Your assignment ▸ Where the line with "Mutating a helical" appears below, start writing out lines exactly, and finish with the line with "The starting design is", which is included; write out nothing else.
START Provided records
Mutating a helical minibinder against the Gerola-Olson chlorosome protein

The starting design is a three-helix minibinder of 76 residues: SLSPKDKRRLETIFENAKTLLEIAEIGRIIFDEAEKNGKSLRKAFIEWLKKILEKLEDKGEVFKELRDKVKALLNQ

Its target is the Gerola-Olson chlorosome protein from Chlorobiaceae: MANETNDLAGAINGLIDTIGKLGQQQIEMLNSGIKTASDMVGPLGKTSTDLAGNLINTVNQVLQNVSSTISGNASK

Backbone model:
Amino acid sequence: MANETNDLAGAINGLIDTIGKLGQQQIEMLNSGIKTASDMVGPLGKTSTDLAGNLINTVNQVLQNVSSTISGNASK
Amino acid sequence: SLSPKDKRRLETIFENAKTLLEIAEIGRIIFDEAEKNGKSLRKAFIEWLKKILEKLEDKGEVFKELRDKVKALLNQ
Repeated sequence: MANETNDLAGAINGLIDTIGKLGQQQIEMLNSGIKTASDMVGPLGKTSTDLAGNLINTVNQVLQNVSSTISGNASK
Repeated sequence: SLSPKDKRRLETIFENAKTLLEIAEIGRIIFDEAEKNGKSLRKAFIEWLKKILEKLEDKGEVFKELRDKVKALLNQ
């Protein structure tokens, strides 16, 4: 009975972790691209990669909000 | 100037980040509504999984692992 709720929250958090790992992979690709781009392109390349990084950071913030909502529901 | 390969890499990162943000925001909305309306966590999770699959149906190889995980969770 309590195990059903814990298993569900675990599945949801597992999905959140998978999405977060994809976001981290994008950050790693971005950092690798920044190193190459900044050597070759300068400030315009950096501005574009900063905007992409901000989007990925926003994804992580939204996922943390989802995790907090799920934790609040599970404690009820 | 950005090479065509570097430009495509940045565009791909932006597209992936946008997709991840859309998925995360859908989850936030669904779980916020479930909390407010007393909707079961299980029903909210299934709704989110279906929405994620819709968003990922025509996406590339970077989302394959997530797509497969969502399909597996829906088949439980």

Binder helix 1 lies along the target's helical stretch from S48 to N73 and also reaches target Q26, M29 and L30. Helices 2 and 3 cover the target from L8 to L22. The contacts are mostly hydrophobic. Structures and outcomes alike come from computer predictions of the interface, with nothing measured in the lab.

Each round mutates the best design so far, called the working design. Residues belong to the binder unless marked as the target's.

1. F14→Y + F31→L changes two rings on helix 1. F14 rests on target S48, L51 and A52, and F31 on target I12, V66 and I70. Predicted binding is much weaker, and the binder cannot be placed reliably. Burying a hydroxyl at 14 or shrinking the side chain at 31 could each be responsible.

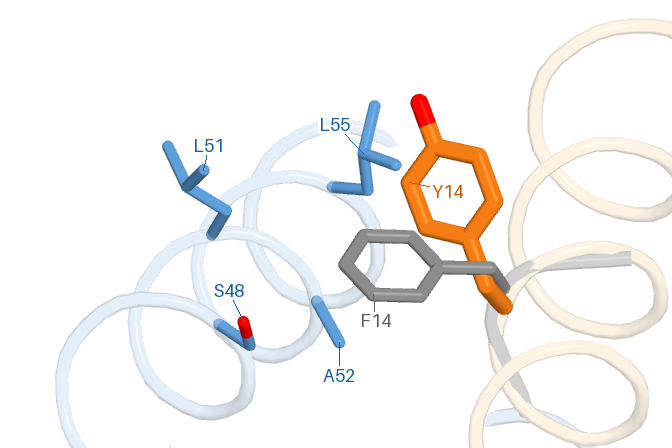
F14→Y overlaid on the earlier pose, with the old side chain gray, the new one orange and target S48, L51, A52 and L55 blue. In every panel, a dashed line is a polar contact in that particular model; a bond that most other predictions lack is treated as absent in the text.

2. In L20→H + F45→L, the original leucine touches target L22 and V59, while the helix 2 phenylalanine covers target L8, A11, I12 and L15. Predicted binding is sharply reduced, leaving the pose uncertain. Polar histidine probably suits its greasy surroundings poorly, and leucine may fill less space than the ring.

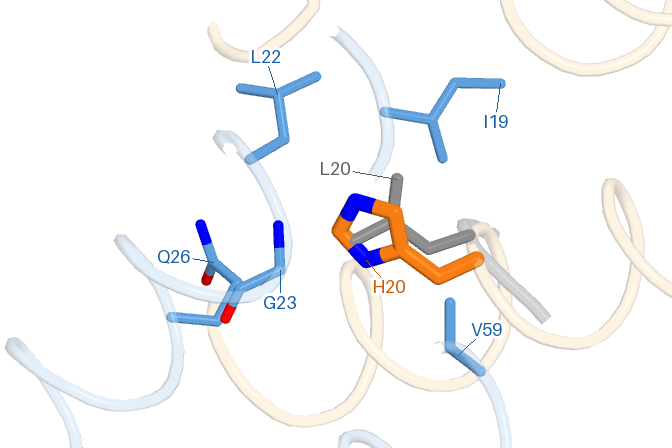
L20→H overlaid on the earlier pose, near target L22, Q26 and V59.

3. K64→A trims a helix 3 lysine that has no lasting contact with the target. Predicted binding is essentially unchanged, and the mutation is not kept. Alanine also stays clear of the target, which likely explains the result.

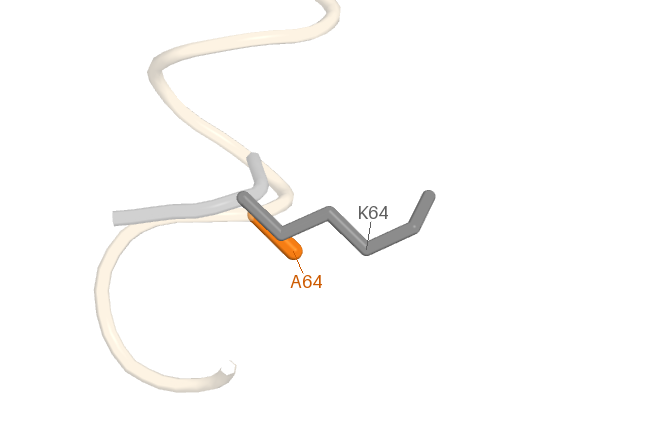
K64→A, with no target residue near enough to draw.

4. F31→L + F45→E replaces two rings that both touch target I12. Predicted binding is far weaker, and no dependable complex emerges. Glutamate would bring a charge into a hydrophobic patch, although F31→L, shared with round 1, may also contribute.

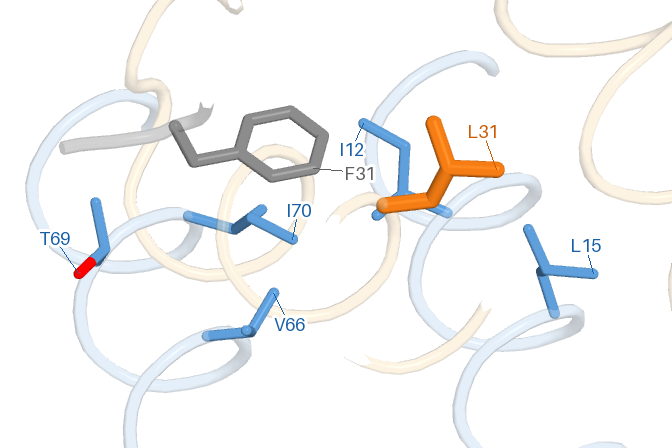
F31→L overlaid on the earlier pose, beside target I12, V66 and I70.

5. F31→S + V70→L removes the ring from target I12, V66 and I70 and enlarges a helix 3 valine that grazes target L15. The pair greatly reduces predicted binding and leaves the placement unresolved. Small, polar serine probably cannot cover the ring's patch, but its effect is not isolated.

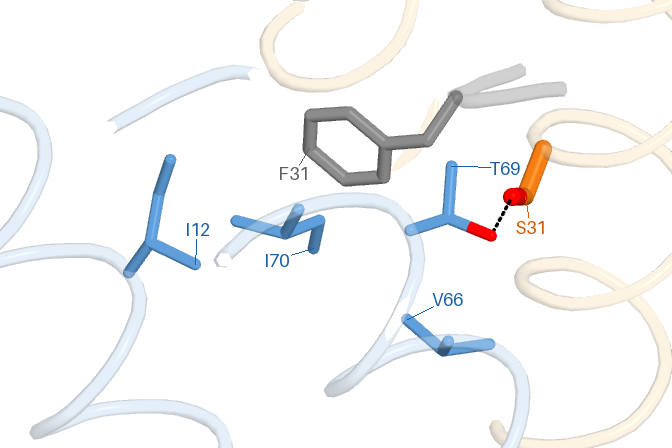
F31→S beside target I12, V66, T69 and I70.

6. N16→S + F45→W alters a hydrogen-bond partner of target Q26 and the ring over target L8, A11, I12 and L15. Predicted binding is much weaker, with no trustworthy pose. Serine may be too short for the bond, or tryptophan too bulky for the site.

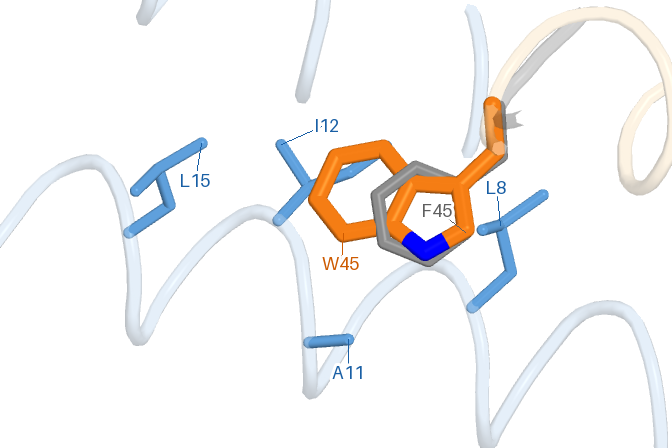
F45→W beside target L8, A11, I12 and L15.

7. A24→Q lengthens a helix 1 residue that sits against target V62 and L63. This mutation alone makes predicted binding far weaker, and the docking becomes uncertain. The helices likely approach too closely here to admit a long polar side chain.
END Provided records
START Provided records
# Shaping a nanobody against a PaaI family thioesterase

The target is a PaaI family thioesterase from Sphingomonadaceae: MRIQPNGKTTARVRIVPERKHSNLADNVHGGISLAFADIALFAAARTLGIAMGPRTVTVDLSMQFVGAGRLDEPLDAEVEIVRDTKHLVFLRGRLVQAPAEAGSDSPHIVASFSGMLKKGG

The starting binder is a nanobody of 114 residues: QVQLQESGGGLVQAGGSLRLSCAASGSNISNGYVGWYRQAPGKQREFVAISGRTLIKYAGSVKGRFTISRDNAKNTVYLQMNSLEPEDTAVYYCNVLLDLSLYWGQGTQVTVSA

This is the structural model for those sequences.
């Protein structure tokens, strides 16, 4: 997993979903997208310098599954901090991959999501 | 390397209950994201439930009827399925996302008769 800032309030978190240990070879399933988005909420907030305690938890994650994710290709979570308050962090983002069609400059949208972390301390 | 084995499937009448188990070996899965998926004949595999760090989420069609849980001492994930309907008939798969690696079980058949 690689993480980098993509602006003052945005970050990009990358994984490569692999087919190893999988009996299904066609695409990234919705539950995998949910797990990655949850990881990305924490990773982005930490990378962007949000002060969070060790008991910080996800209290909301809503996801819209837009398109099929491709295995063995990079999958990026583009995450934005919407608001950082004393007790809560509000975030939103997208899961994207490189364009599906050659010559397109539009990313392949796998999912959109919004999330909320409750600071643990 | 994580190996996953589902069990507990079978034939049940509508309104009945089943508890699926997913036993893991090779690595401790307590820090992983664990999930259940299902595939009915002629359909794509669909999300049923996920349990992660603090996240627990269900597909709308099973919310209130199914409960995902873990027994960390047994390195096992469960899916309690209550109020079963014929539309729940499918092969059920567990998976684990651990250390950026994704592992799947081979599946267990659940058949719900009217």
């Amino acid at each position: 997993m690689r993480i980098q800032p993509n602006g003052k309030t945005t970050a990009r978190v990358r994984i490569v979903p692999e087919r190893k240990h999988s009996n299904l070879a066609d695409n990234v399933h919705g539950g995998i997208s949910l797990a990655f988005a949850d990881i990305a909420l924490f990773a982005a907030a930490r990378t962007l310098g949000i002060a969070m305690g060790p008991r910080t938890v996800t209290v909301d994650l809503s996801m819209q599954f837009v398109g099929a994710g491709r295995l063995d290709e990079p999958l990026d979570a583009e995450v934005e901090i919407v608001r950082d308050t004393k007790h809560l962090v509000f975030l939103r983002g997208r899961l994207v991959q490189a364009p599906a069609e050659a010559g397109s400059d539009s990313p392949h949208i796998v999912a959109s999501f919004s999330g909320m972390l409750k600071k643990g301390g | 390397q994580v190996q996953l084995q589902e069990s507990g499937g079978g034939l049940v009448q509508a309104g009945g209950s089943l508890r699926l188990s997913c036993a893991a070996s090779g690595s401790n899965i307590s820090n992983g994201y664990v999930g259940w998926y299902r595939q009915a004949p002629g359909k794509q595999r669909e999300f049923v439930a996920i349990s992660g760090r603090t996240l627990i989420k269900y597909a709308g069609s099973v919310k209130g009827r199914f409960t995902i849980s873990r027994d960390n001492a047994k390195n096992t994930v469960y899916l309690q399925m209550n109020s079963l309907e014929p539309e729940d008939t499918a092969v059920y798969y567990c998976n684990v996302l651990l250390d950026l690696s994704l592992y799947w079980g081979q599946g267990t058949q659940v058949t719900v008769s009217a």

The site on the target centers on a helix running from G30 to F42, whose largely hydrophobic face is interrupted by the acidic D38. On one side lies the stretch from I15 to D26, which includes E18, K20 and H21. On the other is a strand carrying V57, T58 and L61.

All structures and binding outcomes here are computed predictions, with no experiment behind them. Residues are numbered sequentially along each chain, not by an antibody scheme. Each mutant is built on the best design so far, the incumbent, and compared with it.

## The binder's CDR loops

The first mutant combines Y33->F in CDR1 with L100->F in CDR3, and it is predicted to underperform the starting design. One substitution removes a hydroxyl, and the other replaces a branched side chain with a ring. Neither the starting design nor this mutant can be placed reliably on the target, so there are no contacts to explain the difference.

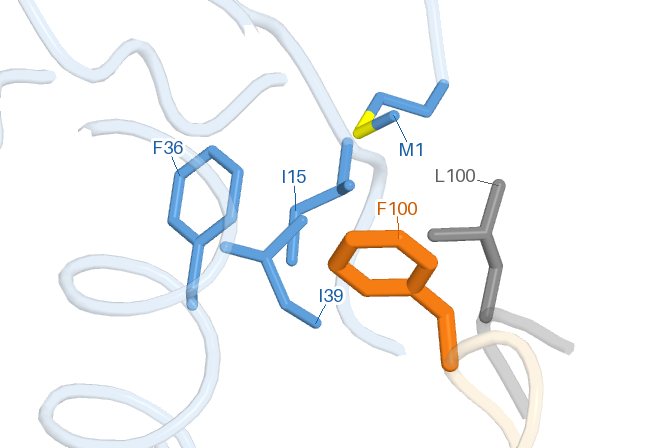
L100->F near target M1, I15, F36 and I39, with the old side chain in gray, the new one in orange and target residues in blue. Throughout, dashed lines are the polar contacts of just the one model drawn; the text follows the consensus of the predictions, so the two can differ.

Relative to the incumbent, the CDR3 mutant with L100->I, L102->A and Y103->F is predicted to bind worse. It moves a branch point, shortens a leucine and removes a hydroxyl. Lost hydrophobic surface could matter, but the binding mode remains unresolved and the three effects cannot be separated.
END Provided records
START Provided records
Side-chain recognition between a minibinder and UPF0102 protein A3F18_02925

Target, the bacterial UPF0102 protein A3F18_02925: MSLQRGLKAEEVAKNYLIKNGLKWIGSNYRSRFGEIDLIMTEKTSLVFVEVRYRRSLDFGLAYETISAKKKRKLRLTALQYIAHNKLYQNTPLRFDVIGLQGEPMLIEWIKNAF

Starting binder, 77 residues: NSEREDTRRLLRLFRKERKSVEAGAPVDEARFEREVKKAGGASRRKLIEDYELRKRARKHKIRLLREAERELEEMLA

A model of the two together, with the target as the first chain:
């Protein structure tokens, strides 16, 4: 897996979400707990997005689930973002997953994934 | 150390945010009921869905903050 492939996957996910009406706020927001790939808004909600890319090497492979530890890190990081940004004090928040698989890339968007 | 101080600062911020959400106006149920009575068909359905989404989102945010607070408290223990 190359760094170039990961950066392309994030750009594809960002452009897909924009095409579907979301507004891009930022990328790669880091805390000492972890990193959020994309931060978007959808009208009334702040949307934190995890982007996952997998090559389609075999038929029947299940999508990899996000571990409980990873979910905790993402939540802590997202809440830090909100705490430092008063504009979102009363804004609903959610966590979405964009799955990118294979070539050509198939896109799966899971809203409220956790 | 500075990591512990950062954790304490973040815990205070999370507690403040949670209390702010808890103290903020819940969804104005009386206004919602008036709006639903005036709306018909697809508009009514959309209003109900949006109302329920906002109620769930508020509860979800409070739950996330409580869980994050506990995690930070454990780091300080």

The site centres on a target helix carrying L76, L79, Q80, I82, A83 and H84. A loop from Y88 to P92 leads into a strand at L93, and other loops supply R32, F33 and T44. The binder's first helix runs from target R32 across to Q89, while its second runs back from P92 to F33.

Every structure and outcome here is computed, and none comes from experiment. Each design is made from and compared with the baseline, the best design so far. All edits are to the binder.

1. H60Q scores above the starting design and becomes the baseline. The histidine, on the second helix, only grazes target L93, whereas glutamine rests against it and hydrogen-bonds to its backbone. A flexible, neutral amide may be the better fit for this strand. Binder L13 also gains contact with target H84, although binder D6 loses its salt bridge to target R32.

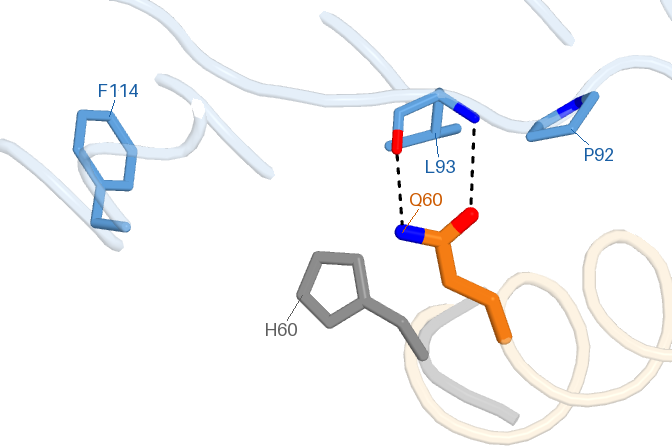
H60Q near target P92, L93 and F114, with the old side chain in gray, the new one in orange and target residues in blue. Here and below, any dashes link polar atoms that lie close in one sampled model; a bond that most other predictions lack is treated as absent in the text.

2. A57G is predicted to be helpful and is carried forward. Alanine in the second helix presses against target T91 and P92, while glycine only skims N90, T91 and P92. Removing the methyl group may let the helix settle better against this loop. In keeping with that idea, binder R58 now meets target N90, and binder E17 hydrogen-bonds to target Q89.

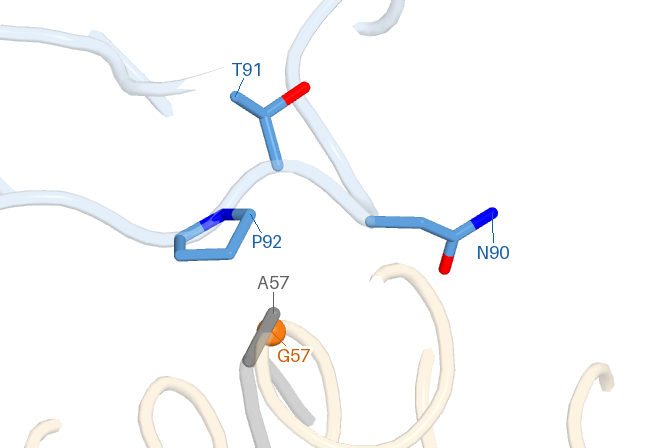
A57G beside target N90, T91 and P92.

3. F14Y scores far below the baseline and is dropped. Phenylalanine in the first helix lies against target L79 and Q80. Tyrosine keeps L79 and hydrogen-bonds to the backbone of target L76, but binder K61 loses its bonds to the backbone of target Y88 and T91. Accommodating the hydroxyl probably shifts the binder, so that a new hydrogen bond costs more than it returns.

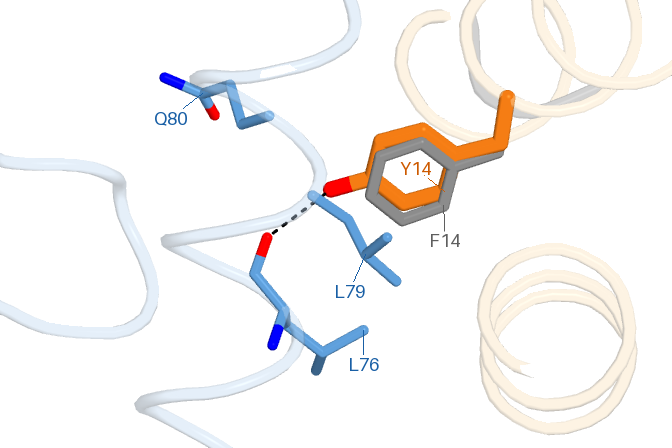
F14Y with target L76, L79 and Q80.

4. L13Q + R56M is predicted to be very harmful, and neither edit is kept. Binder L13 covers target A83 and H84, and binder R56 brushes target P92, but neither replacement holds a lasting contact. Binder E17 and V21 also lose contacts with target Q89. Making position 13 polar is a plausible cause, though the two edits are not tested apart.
END Provided records
Exercise answer ▸
Mutating a helical minibinder against the Gerola-Olson chlorosome protein

The starting design is a three-helix minibinder of 76 residues: SLSPKDKRRLETIFENAKTLLEIAEIGRIIFDEAEKNGKSLRKAFIEWLKKILEKLEDKGEVFKELRDKVKALLNQ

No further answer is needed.